Dataset entries
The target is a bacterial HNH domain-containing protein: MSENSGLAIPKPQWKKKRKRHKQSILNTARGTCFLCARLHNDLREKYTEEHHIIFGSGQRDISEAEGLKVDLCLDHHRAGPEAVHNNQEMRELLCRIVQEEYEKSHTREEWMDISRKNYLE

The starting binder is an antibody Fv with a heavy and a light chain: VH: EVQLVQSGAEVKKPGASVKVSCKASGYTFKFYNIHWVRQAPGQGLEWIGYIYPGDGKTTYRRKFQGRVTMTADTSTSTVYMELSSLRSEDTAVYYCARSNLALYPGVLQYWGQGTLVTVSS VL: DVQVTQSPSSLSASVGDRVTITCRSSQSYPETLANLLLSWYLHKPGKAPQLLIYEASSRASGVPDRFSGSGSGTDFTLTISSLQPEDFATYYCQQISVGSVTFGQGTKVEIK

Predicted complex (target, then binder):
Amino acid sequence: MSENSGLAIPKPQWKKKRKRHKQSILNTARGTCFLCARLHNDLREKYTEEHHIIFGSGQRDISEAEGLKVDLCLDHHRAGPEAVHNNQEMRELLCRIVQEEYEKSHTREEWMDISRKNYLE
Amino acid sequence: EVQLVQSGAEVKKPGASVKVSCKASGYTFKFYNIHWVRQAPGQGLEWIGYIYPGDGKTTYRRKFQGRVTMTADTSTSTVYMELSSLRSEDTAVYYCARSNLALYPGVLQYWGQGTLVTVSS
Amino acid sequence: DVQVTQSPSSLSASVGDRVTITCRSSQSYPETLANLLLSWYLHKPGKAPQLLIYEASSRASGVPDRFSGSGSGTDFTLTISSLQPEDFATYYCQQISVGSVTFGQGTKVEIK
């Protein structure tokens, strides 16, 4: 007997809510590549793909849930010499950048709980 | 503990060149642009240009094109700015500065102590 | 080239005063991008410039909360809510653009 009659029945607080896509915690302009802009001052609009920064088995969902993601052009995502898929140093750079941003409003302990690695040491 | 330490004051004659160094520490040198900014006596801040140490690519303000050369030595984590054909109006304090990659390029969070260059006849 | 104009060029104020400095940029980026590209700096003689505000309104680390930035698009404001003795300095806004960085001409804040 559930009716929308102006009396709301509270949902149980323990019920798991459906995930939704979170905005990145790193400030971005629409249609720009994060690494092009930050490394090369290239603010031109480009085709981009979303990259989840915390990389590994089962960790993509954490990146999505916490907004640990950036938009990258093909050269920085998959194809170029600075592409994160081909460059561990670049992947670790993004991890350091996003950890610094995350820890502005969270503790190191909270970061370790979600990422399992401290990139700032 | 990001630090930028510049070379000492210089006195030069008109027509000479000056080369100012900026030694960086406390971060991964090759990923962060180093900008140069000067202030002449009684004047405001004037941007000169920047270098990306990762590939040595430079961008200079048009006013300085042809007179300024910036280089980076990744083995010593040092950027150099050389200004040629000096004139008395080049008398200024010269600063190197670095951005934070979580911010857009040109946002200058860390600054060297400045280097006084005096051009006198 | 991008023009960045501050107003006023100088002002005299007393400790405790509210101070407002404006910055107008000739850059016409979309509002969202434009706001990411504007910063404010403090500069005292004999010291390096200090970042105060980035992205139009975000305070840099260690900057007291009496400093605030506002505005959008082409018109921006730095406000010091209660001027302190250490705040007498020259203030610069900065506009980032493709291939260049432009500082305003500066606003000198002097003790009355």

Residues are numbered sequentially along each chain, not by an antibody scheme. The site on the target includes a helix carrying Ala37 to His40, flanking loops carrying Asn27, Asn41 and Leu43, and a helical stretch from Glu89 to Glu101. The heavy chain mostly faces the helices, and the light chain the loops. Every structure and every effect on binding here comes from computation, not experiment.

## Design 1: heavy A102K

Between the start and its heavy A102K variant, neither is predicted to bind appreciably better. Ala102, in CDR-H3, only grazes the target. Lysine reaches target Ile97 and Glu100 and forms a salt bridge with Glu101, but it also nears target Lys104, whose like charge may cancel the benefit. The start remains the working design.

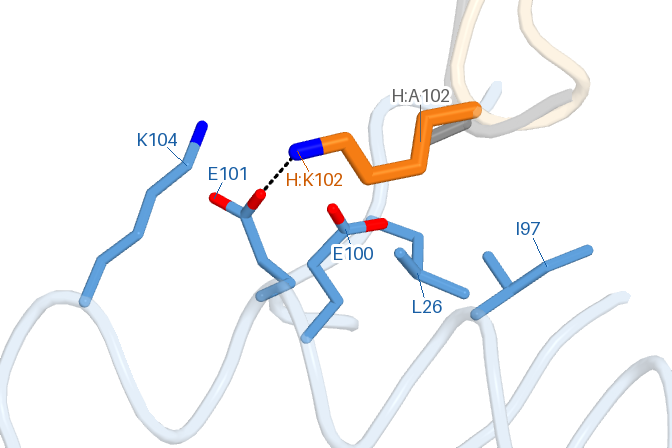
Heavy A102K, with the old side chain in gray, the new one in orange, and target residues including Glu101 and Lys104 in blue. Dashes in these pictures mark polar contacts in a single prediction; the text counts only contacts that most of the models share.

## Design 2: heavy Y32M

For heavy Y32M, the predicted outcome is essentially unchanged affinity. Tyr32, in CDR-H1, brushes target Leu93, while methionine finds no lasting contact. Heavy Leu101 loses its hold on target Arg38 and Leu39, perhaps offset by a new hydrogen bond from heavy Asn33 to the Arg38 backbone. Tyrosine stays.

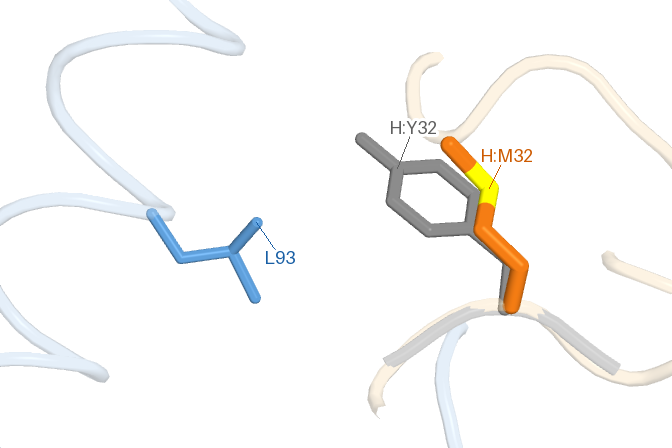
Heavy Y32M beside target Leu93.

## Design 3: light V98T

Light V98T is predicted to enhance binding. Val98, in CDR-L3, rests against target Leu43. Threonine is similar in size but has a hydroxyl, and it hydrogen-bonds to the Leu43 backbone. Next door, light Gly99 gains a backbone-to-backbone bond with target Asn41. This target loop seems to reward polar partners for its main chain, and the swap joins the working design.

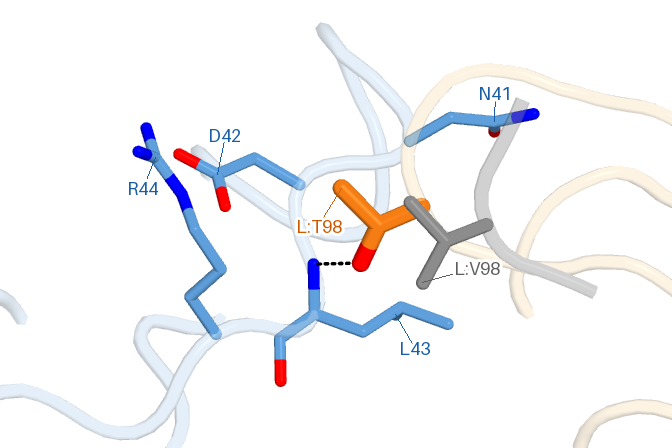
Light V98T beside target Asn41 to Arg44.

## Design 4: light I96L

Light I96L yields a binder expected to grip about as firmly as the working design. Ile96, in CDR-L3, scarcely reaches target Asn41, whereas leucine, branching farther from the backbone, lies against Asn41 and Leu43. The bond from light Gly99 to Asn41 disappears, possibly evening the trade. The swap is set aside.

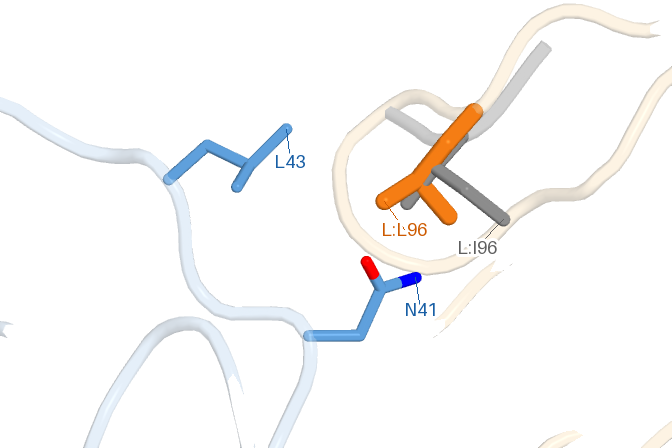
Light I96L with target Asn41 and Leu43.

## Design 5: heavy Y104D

What you should do
Print, word for word, every entry shown above; the pictures stay out.

Problem solution
The target is a bacterial HNH domain-containing protein: MSENSGLAIPKPQWKKKRKRHKQSILNTARGTCFLCARLHNDLREKYTEEHHIIFGSGQRDISEAEGLKVDLCLDHHRAGPEAVHNNQEMRELLCRIVQEEYEKSHTREEWMDISRKNYLE

The starting binder is an antibody Fv with a heavy and a light chain: VH: EVQLVQSGAEVKKPGASVKVSCKASGYTFKFYNIHWVRQAPGQGLEWIGYIYPGDGKTTYRRKFQGRVTMTADTSTSTVYMELSSLRSEDTAVYYCARSNLALYPGVLQYWGQGTLVTVSS VL: DVQVTQSPSSLSASVGDRVTITCRSSQSYPETLANLLLSWYLHKPGKAPQLLIYEASSRASGVPDRFSGSGSGTDFTLTISSLQPEDFATYYCQQISVGSVTFGQGTKVEIK

Predicted complex (target, then binder):
Amino acid sequence: MSENSGLAIPKPQWKKKRKRHKQSILNTARGTCFLCARLHNDLREKYTEEHHIIFGSGQRDISEAEGLKVDLCLDHHRAGPEAVHNNQEMRELLCRIVQEEYEKSHTREEWMDISRKNYLE
Amino acid sequence: EVQLVQSGAEVKKPGASVKVSCKASGYTFKFYNIHWVRQAPGQGLEWIGYIYPGDGKTTYRRKFQGRVTMTADTSTSTVYMELSSLRSEDTAVYYCARSNLALYPGVLQYWGQGTLVTVSS
Amino acid sequence: DVQVTQSPSSLSASVGDRVTITCRSSQSYPETLANLLLSWYLHKPGKAPQLLIYEASSRASGVPDRFSGSGSGTDFTLTISSLQPEDFATYYCQQISVGSVTFGQGTKVEIK
């Protein structure tokens, strides 16, 4: 007997809510590549793909849930010499950048709980 | 503990060149642009240009094109700015500065102590 | 080239005063991008410039909360809510653009 009659029945607080896509915690302009802009001052609009920064088995969902993601052009995502898929140093750079941003409003302990690695040491 | 330490004051004659160094520490040198900014006596801040140490690519303000050369030595984590054909109006304090990659390029969070260059006849 | 104009060029104020400095940029980026590209700096003689505000309104680390930035698009404001003795300095806004960085001409804040 559930009716929308102006009396709301509270949902149980323990019920798991459906995930939704979170905005990145790193400030971005629409249609720009994060690494092009930050490394090369290239603010031109480009085709981009979303990259989840915390990389590994089962960790993509954490990146999505916490907004640990950036938009990258093909050269920085998959194809170029600075592409994160081909460059561990670049992947670790993004991890350091996003950890610094995350820890502005969270503790190191909270970061370790979600990422399992401290990139700032 | 990001630090930028510049070379000492210089006195030069008109027509000479000056080369100012900026030694960086406390971060991964090759990923962060180093900008140069000067202030002449009684004047405001004037941007000169920047270098990306990762590939040595430079961008200079048009006013300085042809007179300024910036280089980076990744083995010593040092950027150099050389200004040629000096004139008395080049008398200024010269600063190197670095951005934070979580911010857009040109946002200058860390600054060297400045280097006084005096051009006198 | 991008023009960045501050107003006023100088002002005299007393400790405790509210101070407002404006910055107008000739850059016409979309509002969202434009706001990411504007910063404010403090500069005292004999010291390096200090970042105060980035992205139009975000305070840099260690900057007291009496400093605030506002505005959008082409018109921006730095406000010091209660001027302190250490705040007498020259203030610069900065506009980032493709291939260049432009500082305003500066606003000198002097003790009355």

Residues are numbered sequentially along each chain, not by an antibody scheme. The site on the target includes a helix carrying Ala37 to His40, flanking loops carrying Asn27, Asn41 and Leu43, and a helical stretch from Glu89 to Glu101. The heavy chain mostly faces the helices, and the light chain the loops. Every structure and every effect on binding here comes from computation, not experiment.

## Design 1: heavy A102K

Between the start and its heavy A102K variant, neither is predicted to bind appreciably better. Ala102, in CDR-H3, only grazes the target. Lysine reaches target Ile97 and Glu100 and forms a salt bridge with Glu101, but it also nears target Lys104, whose like charge may cancel the benefit. The start remains the working design.

Heavy A102K, with the old side chain in gray, the new one in orange, and target residues including Glu101 and Lys104 in blue. Dashes in these pictures mark polar contacts in a single prediction; the text counts only contacts that most of the models share.

## Design 2: heavy Y32M

For heavy Y32M, the predicted outcome is essentially unchanged affinity. Tyr32, in CDR-H1, brushes target Leu93, while methionine finds no lasting contact. Heavy Leu101 loses its hold on target Arg38 and Leu39, perhaps offset by a new hydrogen bond from heavy Asn33 to the Arg38 backbone. Tyrosine stays.

Heavy Y32M beside target Leu93.

## Design 3: light V98T

Light V98T is predicted to enhance binding. Val98, in CDR-L3, rests against target Leu43. Threonine is similar in size but has a hydroxyl, and it hydrogen-bonds to the Leu43 backbone. Next door, light Gly99 gains a backbone-to-backbone bond with target Asn41. This target loop seems to reward polar partners for its main chain, and the swap joins the working design.

Light V98T beside target Asn41 to Arg44.

## Design 4: light I96L

Light I96L yields a binder expected to grip about as firmly as the working design. Ile96, in CDR-L3, scarcely reaches target Asn41, whereas leucine, branching farther from the backbone, lies against Asn41 and Leu43. The bond from light Gly99 to Asn41 disappears, possibly evening the trade. The swap is set aside.

Light I96L with target Asn41 and Leu43.

## Design 5: heavy Y104D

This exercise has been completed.